MATERIAL SHOWN section start

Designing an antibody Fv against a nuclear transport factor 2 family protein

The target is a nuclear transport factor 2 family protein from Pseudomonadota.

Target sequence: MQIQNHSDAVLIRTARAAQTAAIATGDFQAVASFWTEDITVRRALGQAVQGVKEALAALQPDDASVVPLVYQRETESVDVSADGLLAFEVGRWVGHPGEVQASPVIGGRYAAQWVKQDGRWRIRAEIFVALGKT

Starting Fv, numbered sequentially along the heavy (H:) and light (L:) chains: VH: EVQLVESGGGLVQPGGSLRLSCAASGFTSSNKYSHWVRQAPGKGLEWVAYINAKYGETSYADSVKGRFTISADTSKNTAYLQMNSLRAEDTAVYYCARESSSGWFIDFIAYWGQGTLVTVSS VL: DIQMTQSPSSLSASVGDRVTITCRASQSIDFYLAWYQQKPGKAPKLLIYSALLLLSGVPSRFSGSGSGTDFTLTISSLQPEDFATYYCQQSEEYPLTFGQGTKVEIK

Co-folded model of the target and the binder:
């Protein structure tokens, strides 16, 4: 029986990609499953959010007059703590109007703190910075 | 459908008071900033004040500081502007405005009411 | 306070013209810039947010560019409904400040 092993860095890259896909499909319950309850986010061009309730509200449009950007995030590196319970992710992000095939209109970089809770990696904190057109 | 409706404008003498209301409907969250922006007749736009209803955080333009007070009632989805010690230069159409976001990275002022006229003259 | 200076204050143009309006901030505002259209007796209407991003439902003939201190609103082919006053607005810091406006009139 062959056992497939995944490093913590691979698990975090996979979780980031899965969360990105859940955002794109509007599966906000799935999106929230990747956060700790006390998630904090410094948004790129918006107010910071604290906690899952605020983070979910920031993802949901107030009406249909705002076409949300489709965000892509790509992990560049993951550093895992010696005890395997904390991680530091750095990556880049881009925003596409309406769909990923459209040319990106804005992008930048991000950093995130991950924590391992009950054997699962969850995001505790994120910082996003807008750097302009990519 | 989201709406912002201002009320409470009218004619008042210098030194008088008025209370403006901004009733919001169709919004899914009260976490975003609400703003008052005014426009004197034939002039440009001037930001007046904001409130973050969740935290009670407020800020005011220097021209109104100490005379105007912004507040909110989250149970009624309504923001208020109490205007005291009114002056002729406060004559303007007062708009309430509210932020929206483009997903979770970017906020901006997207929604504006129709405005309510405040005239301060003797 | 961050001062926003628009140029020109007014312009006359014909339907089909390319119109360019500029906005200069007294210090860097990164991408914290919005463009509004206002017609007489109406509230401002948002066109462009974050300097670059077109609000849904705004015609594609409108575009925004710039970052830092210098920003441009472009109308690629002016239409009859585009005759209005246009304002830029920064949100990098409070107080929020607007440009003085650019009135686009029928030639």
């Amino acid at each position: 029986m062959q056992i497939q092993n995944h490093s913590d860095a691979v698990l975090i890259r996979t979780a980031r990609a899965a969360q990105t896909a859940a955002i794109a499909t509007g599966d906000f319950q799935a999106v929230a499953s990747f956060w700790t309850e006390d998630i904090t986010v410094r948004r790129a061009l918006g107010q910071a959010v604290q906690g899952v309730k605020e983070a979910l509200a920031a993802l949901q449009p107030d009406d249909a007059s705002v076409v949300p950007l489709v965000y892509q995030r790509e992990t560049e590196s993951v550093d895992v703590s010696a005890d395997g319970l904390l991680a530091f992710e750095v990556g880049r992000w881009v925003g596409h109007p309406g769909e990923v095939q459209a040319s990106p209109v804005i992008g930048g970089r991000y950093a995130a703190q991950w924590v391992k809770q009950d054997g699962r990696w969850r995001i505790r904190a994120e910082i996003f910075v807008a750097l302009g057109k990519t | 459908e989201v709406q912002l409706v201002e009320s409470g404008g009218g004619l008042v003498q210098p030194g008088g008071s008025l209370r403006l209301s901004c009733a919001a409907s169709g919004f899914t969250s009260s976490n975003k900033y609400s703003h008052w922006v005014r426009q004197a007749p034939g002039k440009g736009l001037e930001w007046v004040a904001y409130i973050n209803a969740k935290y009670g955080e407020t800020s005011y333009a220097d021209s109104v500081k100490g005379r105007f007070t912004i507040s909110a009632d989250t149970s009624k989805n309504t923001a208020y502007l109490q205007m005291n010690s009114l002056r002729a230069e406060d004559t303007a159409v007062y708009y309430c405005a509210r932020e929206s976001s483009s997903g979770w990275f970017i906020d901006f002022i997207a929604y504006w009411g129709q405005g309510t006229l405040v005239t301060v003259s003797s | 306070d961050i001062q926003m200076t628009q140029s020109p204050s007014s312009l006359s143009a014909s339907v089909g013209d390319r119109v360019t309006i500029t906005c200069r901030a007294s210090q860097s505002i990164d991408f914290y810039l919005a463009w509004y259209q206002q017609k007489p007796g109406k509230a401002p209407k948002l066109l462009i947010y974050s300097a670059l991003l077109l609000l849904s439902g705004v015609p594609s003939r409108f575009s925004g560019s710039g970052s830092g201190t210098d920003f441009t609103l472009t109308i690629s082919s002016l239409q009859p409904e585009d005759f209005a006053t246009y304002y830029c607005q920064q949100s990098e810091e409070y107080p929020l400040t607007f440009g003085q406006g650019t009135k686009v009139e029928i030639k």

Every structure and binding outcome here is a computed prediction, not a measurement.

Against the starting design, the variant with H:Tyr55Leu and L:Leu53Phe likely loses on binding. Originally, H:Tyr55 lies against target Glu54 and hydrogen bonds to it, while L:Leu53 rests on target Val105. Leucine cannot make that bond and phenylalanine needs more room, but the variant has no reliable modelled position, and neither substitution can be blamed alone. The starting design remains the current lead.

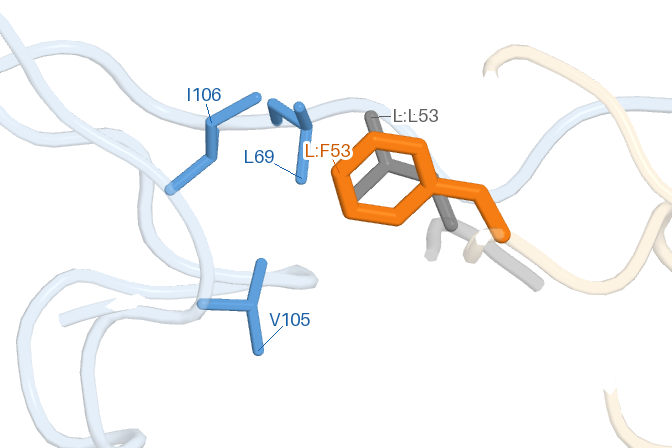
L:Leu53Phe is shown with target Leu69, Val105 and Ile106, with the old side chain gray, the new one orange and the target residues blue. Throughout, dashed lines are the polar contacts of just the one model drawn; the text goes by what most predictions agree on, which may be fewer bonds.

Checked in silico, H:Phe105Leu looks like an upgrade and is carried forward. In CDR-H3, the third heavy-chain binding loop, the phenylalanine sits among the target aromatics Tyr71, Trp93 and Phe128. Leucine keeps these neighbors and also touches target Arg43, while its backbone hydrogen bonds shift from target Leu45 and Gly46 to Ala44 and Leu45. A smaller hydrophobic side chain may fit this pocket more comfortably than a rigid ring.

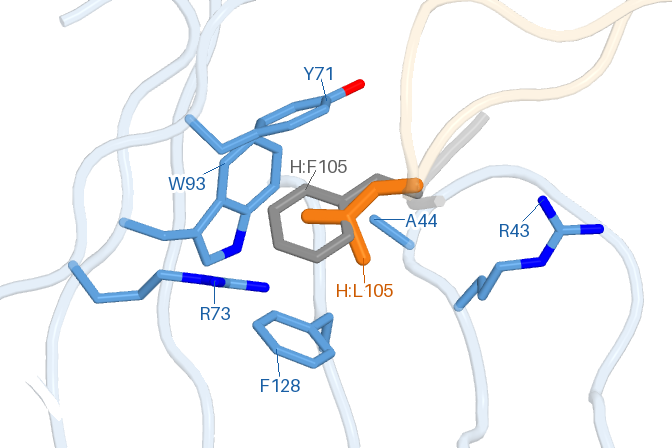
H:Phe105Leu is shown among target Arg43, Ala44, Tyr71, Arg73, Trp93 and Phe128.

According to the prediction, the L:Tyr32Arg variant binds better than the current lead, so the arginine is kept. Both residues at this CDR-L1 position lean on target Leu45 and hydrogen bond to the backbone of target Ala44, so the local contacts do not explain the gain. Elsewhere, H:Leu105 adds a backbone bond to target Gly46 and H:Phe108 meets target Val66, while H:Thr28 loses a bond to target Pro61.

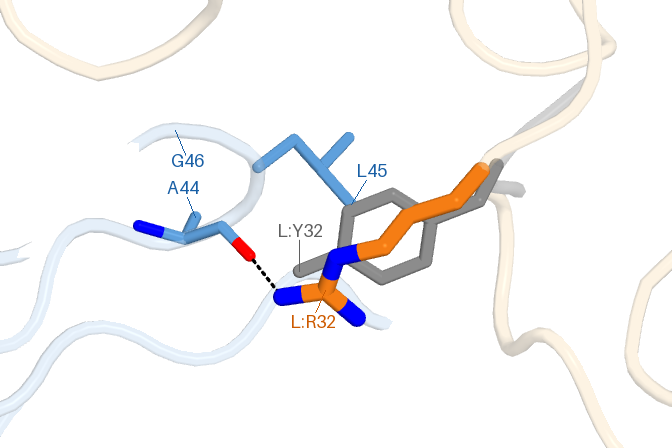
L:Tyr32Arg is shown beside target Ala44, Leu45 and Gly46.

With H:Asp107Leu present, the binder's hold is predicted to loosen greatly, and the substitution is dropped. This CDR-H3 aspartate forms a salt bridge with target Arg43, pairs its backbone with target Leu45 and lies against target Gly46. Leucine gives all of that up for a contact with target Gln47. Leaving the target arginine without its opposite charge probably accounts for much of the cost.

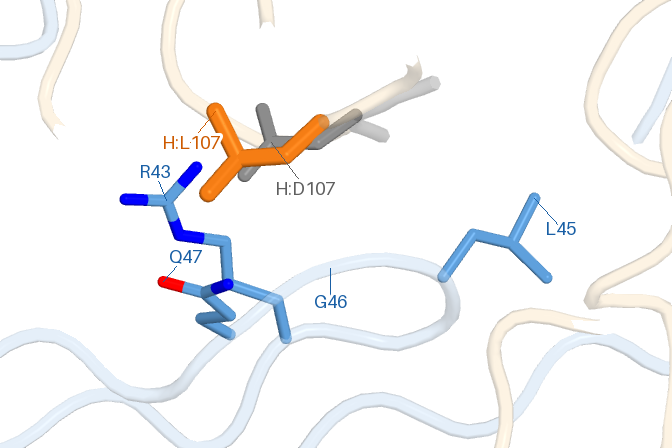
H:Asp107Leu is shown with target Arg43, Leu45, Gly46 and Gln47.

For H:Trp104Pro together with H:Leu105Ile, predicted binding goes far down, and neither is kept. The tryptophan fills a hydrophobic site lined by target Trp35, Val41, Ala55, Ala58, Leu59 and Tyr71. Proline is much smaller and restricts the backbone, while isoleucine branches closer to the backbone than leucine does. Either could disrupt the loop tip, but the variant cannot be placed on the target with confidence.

MATERIAL SHOWN section end

TASK DIRECTIONS: Return all of the lines above without alteration, minus the pictures.

ANSWER TO THIS TASK:
Designing an antibody Fv against a nuclear transport factor 2 family protein

The target is a nuclear transport factor 2 family protein from Pseudomonadota.

Target sequence: MQIQNHSDAVLIRTARAAQTAAIATGDFQAVASFWTEDITVRRALGQAVQGVKEALAALQPDDASVVPLVYQRETESVDVSADGLLAFEVGRWVGHPGEVQASPVIGGRYAAQWVKQDGRWRIRAEIFVALGKT

Starting Fv, numbered sequentially along the heavy (H:) and light (L:) chains: VH: EVQLVESGGGLVQPGGSLRLSCAASGFTSSNKYSHWVRQAPGKGLEWVAYINAKYGETSYADSVKGRFTISADTSKNTAYLQMNSLRAEDTAVYYCARESSSGWFIDFIAYWGQGTLVTVSS VL: DIQMTQSPSSLSASVGDRVTITCRASQSIDFYLAWYQQKPGKAPKLLIYSALLLLSGVPSRFSGSGSGTDFTLTISSLQPEDFATYYCQQSEEYPLTFGQGTKVEIK

Co-folded model of the target and the binder:
């Protein structure tokens, strides 16, 4: 029986990609499953959010007059703590109007703190910075 | 459908008071900033004040500081502007405005009411 | 306070013209810039947010560019409904400040 092993860095890259896909499909319950309850986010061009309730509200449009950007995030590196319970992710992000095939209109970089809770990696904190057109 | 409706404008003498209301409907969250922006007749736009209803955080333009007070009632989805010690230069159409976001990275002022006229003259 | 200076204050143009309006901030505002259209007796209407991003439902003939201190609103082919006053607005810091406006009139 062959056992497939995944490093913590691979698990975090996979979780980031899965969360990105859940955002794109509007599966906000799935999106929230990747956060700790006390998630904090410094948004790129918006107010910071604290906690899952605020983070979910920031993802949901107030009406249909705002076409949300489709965000892509790509992990560049993951550093895992010696005890395997904390991680530091750095990556880049881009925003596409309406769909990923459209040319990106804005992008930048991000950093995130991950924590391992009950054997699962969850995001505790994120910082996003807008750097302009990519 | 989201709406912002201002009320409470009218004619008042210098030194008088008025209370403006901004009733919001169709919004899914009260976490975003609400703003008052005014426009004197034939002039440009001037930001007046904001409130973050969740935290009670407020800020005011220097021209109104100490005379105007912004507040909110989250149970009624309504923001208020109490205007005291009114002056002729406060004559303007007062708009309430509210932020929206483009997903979770970017906020901006997207929604504006129709405005309510405040005239301060003797 | 961050001062926003628009140029020109007014312009006359014909339907089909390319119109360019500029906005200069007294210090860097990164991408914290919005463009509004206002017609007489109406509230401002948002066109462009974050300097670059077109609000849904705004015609594609409108575009925004710039970052830092210098920003441009472009109308690629002016239409009859585009005759209005246009304002830029920064949100990098409070107080929020607007440009003085650019009135686009029928030639």
């Amino acid at each position: 029986m062959q056992i497939q092993n995944h490093s913590d860095a691979v698990l975090i890259r996979t979780a980031r990609a899965a969360q990105t896909a859940a955002i794109a499909t509007g599966d906000f319950q799935a999106v929230a499953s990747f956060w700790t309850e006390d998630i904090t986010v410094r948004r790129a061009l918006g107010q910071a959010v604290q906690g899952v309730k605020e983070a979910l509200a920031a993802l949901q449009p107030d009406d249909a007059s705002v076409v949300p950007l489709v965000y892509q995030r790509e992990t560049e590196s993951v550093d895992v703590s010696a005890d395997g319970l904390l991680a530091f992710e750095v990556g880049r992000w881009v925003g596409h109007p309406g769909e990923v095939q459209a040319s990106p209109v804005i992008g930048g970089r991000y950093a995130a703190q991950w924590v391992k809770q009950d054997g699962r990696w969850r995001i505790r904190a994120e910082i996003f910075v807008a750097l302009g057109k990519t | 459908e989201v709406q912002l409706v201002e009320s409470g404008g009218g004619l008042v003498q210098p030194g008088g008071s008025l209370r403006l209301s901004c009733a919001a409907s169709g919004f899914t969250s009260s976490n975003k900033y609400s703003h008052w922006v005014r426009q004197a007749p034939g002039k440009g736009l001037e930001w007046v004040a904001y409130i973050n209803a969740k935290y009670g955080e407020t800020s005011y333009a220097d021209s109104v500081k100490g005379r105007f007070t912004i507040s909110a009632d989250t149970s009624k989805n309504t923001a208020y502007l109490q205007m005291n010690s009114l002056r002729a230069e406060d004559t303007a159409v007062y708009y309430c405005a509210r932020e929206s976001s483009s997903g979770w990275f970017i906020d901006f002022i997207a929604y504006w009411g129709q405005g309510t006229l405040v005239t301060v003259s003797s | 306070d961050i001062q926003m200076t628009q140029s020109p204050s007014s312009l006359s143009a014909s339907v089909g013209d390319r119109v360019t309006i500029t906005c200069r901030a007294s210090q860097s505002i990164d991408f914290y810039l919005a463009w509004y259209q206002q017609k007489p007796g109406k509230a401002p209407k948002l066109l462009i947010y974050s300097a670059l991003l077109l609000l849904s439902g705004v015609p594609s003939r409108f575009s925004g560019s710039g970052s830092g201190t210098d920003f441009t609103l472009t109308i690629s082919s002016l239409q009859p409904e585009d005759f209005a006053t246009y304002y830029c607005q920064q949100s990098e810091e409070y107080p929020l400040t607007f440009g003085q406006g650019t009135k686009v009139e029928i030639k």

Every structure and binding outcome here is a computed prediction, not a measurement.

Against the starting design, the variant with H:Tyr55Leu and L:Leu53Phe likely loses on binding. Originally, H:Tyr55 lies against target Glu54 and hydrogen bonds to it, while L:Leu53 rests on target Val105. Leucine cannot make that bond and phenylalanine needs more room, but the variant has no reliable modelled position, and neither substitution can be blamed alone. The starting design remains the current lead.

L:Leu53Phe is shown with target Leu69, Val105 and Ile106, with the old side chain gray, the new one orange and the target residues blue. Throughout, dashed lines are the polar contacts of just the one model drawn; the text goes by what most predictions agree on, which may be fewer bonds.

Checked in silico, H:Phe105Leu looks like an upgrade and is carried forward. In CDR-H3, the third heavy-chain binding loop, the phenylalanine sits among the target aromatics Tyr71, Trp93 and Phe128. Leucine keeps these neighbors and also touches target Arg43, while its backbone hydrogen bonds shift from target Leu45 and Gly46 to Ala44 and Leu45. A smaller hydrophobic side chain may fit this pocket more comfortably than a rigid ring.

H:Phe105Leu is shown among target Arg43, Ala44, Tyr71, Arg73, Trp93 and Phe128.

According to the prediction, the L:Tyr32Arg variant binds better than the current lead, so the arginine is kept. Both residues at this CDR-L1 position lean on target Leu45 and hydrogen bond to the backbone of target Ala44, so the local contacts do not explain the gain. Elsewhere, H:Leu105 adds a backbone bond to target Gly46 and H:Phe108 meets target Val66, while H:Thr28 loses a bond to target Pro61.

L:Tyr32Arg is shown beside target Ala44, Leu45 and Gly46.

With H:Asp107Leu present, the binder's hold is predicted to loosen greatly, and the substitution is dropped. This CDR-H3 aspartate forms a salt bridge with target Arg43, pairs its backbone with target Leu45 and lies against target Gly46. Leucine gives all of that up for a contact with target Gln47. Leaving the target arginine without its opposite charge probably accounts for much of the cost.

H:Asp107Leu is shown with target Arg43, Leu45, Gly46 and Gln47.

For H:Trp104Pro together with H:Leu105Ile, predicted binding goes far down, and neither is kept. The tryptophan fills a hydrophobic site lined by target Trp35, Val41, Ala55, Ala58, Leu59 and Tyr71. Proline is much smaller and restricts the backbone, while isoleucine branches closer to the backbone than leucine does. Either could disrupt the loop tip, but the variant cannot be placed on the target with confidence.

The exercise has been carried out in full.